Abstract
Unconventional secretion and subsequent uptake of molecular cargo via extracellular vesicles (EVs) is an important mechanism by which cells can exert paracrine effects. While this phenomenon has been widely characterized in the context of their ability to promote inflammation, less is known about the ability of EVs to transfer immunosuppressive cargo. Maintenance of normal physiology in the lung requires suppression of potentially damaging inflammatory responses to the myriad of insults to which it is continually exposed. Recently, our laboratory has reported the ability of alveolar macrophages (AMs) to secrete suppressors of cytokine signaling (SOCS) proteins within microvesicles (MVs) and exosomes (Exos). Uptake of these EVs by alveolar epithelial cells (AECs) resulted in inhibition of pro-inflammatory STAT activation in response to cytokines. Moreover, AM packaging of SOCS within EVs could be rapidly tuned in response to exogenous or AEC-derived substances. In this article we will highlight gaps in knowledge regarding microenvironmental modulation of cargo packaging and utilization as well as EV secretion and uptake.

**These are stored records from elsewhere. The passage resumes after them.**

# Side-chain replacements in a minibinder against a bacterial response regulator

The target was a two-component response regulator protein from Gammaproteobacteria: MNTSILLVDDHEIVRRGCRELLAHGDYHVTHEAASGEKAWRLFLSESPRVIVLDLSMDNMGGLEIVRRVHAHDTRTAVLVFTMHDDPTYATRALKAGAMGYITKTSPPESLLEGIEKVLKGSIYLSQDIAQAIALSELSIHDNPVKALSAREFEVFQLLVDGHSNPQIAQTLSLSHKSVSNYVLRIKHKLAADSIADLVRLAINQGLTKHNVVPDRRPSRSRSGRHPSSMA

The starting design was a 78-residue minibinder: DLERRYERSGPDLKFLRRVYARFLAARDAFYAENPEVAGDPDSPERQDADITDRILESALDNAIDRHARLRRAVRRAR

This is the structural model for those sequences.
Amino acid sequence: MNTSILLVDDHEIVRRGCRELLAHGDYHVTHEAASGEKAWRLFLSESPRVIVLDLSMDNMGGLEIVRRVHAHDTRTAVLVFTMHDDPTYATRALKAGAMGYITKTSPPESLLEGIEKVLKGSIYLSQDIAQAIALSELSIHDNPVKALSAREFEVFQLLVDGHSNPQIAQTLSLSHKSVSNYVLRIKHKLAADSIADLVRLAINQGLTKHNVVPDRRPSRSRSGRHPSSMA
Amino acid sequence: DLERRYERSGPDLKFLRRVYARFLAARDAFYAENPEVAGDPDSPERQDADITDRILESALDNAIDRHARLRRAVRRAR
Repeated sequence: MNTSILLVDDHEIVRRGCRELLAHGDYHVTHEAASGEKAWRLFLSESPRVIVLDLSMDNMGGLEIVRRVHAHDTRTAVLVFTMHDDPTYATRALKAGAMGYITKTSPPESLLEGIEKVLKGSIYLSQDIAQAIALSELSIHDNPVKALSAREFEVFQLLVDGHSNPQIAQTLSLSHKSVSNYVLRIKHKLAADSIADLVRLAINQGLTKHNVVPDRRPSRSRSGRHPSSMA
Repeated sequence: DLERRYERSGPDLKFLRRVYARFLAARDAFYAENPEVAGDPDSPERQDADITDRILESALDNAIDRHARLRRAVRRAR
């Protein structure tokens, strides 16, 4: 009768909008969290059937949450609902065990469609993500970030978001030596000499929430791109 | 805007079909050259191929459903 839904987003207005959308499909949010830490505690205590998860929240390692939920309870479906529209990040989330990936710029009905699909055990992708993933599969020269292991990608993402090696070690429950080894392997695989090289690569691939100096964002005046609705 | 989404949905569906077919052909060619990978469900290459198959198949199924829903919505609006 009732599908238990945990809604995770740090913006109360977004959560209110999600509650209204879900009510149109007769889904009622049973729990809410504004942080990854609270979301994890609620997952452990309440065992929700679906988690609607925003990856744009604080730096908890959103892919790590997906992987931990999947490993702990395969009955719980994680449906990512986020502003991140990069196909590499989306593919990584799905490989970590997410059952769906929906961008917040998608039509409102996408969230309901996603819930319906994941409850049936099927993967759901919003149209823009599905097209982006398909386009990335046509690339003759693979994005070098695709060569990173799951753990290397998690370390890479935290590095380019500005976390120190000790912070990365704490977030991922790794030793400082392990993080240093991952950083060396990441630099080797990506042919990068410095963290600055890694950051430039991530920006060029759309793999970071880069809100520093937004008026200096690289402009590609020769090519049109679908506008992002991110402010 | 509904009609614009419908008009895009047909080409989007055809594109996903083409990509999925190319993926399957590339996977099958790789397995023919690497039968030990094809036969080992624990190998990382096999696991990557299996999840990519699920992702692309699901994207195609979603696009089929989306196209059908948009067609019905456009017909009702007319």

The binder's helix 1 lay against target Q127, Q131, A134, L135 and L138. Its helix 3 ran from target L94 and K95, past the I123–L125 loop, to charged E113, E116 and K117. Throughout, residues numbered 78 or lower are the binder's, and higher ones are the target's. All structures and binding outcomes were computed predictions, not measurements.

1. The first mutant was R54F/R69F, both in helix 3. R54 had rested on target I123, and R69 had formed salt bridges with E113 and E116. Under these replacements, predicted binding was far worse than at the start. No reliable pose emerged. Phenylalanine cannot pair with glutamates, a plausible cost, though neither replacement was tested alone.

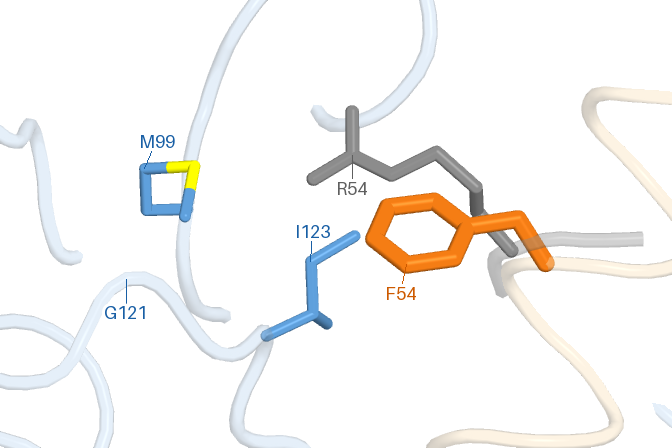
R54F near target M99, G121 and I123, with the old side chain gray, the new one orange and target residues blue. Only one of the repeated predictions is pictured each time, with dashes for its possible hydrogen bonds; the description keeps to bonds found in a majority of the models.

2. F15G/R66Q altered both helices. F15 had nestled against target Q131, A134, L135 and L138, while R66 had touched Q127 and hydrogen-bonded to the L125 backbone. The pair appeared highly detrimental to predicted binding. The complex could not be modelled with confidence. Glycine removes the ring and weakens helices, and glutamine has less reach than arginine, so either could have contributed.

Advances in these areas are critical for improving understanding of intercellular communication in the immune system and for therapeutic application of artificial vesicles aimed at treatment of diseases characterized by dysregulated inflammation.
Highlights
Intercellular communication is vital for multicellular organisms to respond and adapt to changes in the environment
suppressors of cytokine signaling (SOCS) proteins had never been identified previously in the extracellular space, we found that alveolar macrophages (AMs) constitutively secrete two distinct SOCS proteins (SOCS1 and SOCS3) within extracellular vesicles (EVs) (Bourdonnay et al, 2015)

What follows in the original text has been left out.